- **Description of the task**:
Keep every line in which "serine" occurs and drop the rest of the data.

Source records
# # # #

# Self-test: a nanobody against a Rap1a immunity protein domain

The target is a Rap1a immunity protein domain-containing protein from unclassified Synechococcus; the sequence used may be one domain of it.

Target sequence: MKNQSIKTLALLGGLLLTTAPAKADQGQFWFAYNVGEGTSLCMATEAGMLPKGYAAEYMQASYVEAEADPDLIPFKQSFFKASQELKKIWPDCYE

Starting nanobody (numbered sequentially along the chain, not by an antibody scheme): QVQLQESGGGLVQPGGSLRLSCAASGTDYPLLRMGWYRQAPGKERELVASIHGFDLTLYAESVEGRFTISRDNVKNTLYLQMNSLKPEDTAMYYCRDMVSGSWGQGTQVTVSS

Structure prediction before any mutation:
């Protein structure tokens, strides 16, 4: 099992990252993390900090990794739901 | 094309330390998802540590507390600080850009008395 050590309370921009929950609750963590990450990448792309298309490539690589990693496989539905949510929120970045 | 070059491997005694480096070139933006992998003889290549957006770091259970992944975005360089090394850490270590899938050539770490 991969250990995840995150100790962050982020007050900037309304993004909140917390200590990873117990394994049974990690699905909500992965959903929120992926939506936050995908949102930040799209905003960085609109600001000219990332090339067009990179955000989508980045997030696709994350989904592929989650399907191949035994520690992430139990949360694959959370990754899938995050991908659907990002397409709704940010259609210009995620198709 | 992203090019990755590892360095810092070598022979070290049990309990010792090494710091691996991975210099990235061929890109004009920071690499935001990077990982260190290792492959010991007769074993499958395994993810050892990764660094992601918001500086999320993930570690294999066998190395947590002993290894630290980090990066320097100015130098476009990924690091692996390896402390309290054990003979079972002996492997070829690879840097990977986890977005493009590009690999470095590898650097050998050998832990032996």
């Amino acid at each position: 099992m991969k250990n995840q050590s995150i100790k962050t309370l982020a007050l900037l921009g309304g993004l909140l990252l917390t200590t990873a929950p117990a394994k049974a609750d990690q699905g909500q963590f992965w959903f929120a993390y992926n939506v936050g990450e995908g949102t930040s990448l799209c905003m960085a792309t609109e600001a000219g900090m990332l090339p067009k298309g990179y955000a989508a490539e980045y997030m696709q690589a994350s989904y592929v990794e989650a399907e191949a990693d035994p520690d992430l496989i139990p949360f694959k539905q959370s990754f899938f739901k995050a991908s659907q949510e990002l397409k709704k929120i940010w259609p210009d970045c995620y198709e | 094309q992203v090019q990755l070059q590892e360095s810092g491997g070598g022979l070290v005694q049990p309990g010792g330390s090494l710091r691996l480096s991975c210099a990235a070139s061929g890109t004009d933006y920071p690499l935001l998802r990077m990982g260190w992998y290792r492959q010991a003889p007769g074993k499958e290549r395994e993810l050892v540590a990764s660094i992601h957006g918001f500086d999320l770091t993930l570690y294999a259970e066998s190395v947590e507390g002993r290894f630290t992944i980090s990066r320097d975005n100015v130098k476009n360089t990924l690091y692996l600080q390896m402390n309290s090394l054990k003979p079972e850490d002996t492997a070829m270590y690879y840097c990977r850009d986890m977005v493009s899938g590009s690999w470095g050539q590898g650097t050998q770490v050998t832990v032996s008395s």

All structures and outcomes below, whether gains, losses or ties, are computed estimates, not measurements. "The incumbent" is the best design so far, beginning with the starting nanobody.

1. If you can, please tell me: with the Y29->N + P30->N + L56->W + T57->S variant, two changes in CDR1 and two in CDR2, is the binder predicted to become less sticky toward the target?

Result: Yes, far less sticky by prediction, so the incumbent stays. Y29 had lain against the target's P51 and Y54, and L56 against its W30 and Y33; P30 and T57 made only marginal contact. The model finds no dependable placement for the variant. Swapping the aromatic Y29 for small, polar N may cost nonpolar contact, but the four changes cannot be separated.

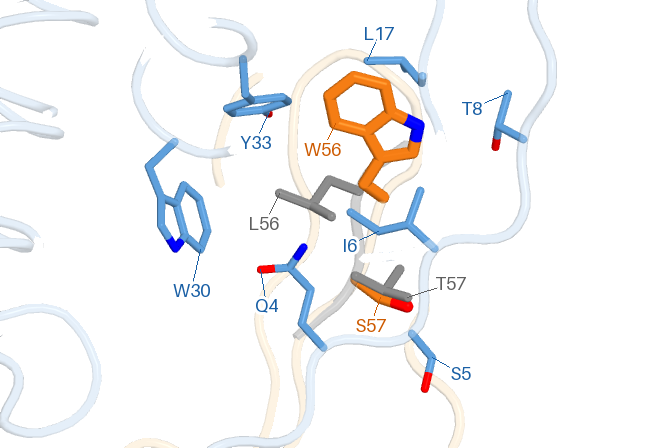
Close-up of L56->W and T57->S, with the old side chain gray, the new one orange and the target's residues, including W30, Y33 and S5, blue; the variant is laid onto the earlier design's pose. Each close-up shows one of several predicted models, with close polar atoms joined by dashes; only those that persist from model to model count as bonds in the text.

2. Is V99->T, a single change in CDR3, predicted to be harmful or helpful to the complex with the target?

# # # #

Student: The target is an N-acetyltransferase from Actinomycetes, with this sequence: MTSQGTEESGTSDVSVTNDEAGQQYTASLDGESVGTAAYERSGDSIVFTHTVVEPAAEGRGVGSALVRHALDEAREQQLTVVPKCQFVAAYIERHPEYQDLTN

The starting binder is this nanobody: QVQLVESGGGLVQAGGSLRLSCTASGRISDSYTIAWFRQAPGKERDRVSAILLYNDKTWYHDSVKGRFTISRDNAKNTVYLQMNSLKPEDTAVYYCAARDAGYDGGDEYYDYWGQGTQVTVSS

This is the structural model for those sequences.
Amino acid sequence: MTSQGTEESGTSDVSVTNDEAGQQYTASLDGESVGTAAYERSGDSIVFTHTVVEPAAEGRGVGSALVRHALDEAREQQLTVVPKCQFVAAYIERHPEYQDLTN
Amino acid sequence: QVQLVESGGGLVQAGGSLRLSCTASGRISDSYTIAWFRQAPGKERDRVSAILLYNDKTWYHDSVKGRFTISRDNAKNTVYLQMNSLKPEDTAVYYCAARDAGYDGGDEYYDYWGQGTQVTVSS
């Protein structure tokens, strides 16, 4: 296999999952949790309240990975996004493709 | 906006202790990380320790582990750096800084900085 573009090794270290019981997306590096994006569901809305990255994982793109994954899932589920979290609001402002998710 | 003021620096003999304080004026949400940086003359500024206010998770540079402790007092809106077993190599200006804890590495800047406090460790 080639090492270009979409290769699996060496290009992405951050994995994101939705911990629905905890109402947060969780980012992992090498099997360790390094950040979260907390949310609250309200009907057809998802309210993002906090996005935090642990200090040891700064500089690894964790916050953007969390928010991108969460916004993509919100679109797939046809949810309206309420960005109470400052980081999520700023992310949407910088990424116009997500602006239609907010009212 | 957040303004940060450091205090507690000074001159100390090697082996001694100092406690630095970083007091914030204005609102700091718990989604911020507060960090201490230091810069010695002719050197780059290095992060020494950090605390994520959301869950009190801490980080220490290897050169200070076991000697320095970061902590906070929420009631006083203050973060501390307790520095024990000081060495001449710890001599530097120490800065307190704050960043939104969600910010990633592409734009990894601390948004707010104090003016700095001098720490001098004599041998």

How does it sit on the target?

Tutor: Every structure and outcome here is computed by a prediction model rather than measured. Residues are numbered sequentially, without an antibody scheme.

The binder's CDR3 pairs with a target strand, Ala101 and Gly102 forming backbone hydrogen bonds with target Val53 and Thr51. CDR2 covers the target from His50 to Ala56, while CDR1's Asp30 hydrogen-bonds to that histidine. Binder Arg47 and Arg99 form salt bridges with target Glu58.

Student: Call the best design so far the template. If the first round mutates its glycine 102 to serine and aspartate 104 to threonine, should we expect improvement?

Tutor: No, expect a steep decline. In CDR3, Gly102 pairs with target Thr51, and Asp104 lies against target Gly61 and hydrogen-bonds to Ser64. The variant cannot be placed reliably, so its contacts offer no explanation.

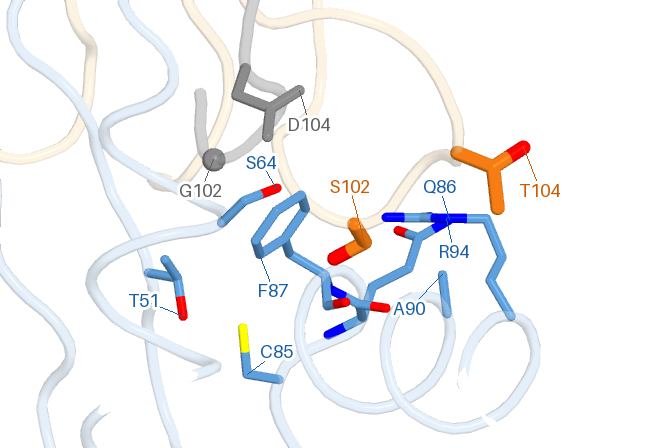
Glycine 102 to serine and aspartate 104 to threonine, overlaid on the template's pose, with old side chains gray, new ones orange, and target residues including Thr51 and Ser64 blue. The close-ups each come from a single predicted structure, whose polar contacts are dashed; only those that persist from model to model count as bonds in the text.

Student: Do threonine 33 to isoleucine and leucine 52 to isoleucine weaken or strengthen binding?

# # # #

- **Your response**:
Student: Call the best design so far the template. If the first round mutates its glycine 102 to serine and aspartate 104 to threonine, should we expect improvement?
Glycine 102 to serine and aspartate 104 to threonine, overlaid on the template's pose, with old side chains gray, new ones orange, and target residues including Thr51 and Ser64 blue. The close-ups each come from a single predicted structure, whose polar contacts are dashed; only those that persist from model to model count as bonds in the text.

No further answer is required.